Carbon Clean wins UK government innovation grant funding for carbon capture technology test campaign

Carbon Clean

Press release from Carbon Clean

  • Carbon Clean leads successful BEIS CCUS Innovation 2.0 bid
  • Non-aqueous solvent tested with both a rotating packed bed absorber and rotating packed bed stripper for the first time
  • Technologies promise to deliver high performance at a radically smaller scale than conventional solutions

A partnership project to test two innovative technologies which together are set to radically reduce the cost of carbon capture, has been awarded £600,000 in grant funding from the Department for Business, Energy and Industrial Strategy (BEIS) CCUS Innovation 2.0 programme, as part of the BEIS £1 billion Net Zero Innovation Portfolio (NZIP).

Carbon Clean, a global leader in industrial carbon capture technology, will partner with Doosan Babcock and Newcastle University to test the effectiveness of non-aqueous solvent (NAS) and a rotating packed bed (RPB) absorber and stripper together, for the first time. The project will assess the performance of NAS and RPBs by benchmarking against conventional packed bed absorbers and regenerators. In addition, an extensive parametric test campaign will identify optimal operating conditions for a range of simulated industrial flue gases.

The project will advance Carbon Clean’s expertise in carbon capture technology using RPBs, providing data to help further develop its innovative solutions.

In October last year, the company launched a groundbreaking industrial carbon capture solution, CycloneCC, which uses RPBs. The pre-fabricated, skid-mounted technology delivers high performance carbon capture in a unit that is up to ten times smaller than conventional carbon capture technology, with a five times smaller physical footprint. The ease of on-site integration for this carbon capture technology, combined with its cost efficiency, is expected to result in a huge uptick in demand from hard-to-abate industries seeking to decarbonise in line with net zero targets.

Prateek Bumb, Co-founder and CTO of Carbon Clean said:

“Scale and cost are the biggest barriers to widespread deployment of industrial carbon capture technology. Carbon Clean is focused on overcoming these challenges through the development of breakthrough modular solutions and this BEIS-funded project will ensure we continue to lead in this field, expanding our knowledge of rotating packed beds in carbon capture applications.
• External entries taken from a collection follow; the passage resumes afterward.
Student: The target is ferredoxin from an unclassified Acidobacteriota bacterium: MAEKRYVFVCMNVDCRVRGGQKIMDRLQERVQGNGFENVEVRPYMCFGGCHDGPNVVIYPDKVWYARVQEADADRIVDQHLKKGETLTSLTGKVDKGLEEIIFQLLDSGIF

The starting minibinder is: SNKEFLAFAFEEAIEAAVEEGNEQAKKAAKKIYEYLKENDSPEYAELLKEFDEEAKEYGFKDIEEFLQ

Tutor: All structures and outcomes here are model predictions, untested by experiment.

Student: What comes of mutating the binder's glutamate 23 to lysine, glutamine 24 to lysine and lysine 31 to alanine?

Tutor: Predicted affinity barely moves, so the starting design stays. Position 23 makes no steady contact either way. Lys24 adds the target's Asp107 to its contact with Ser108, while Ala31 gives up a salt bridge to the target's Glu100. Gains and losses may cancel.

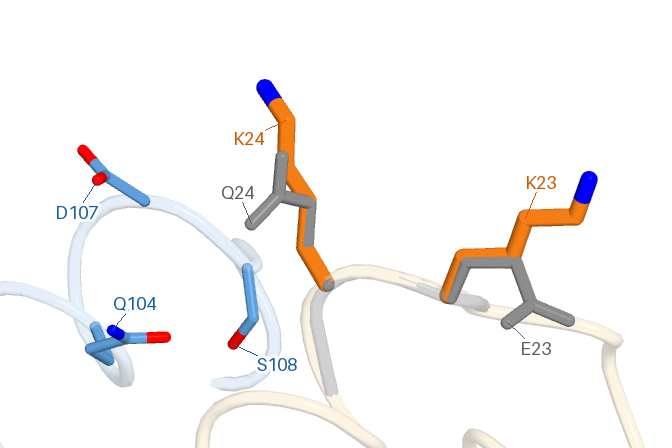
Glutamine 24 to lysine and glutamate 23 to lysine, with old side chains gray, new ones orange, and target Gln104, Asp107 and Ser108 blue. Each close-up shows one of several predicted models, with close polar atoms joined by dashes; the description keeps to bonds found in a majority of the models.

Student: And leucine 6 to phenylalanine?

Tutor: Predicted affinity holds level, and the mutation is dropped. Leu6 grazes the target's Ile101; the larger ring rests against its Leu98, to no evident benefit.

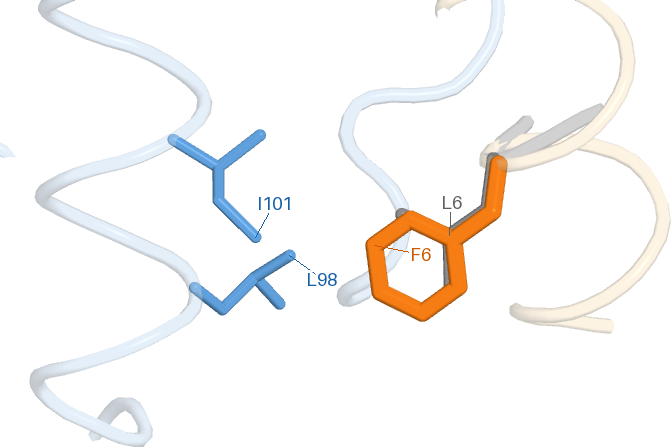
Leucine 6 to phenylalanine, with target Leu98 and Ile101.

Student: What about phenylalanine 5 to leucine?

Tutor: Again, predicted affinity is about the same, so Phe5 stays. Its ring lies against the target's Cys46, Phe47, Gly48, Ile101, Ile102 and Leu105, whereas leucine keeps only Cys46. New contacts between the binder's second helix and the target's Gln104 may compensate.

“We are proud to be among a growing number of partnerships between the public and private sectors, which are aiming to speed up the deployment of carbon capture technology. The IPCC has recently confirmed that global rates of CCS deployment are far below those in modelled pathways limiting global warming to 1.5°C or 2°C and has identified the need for technological innovation to address this issue.”

Energy and Climate Change Minister Greg Hands:

“As we accelerate the UK’s energy independence by boosting clean, home-grown, affordable energy, it’s crucial that our industries reduce their reliance on fossil fuels.

“This investment will help them to not only cut emissions, but also save money on energy bills, on top of supporting jobs by encouraging green innovation across the UK.”

An earlier BEIS-funded project, ARTEMIS, has already demonstrated the unparalleled CO2 absorption efficiency of RPBs in a 1 tonne per day (TPD) pilot plant. Demonstration scale testing has also shown the ability of NAS to outperform other industrial solvents (Monoethanolamine and Methyl Diethanolamine) in a conventional carbon capture system. The intensified mass transfer of RPBs, results in smaller equipment sizes at equivalent performance, while the improved solvent performance of NAS reduces OpEx, relative to the conventional use of MEA.

The testing will take place at Doosan Babcock’s Emissions Reduction Test Facility (ERTF) in Renfrew, Scotland and Doosan Babcock, along with Newcastle University’s School of Engineering, will be responsible for the operation and maintenance of the RPB units during testing.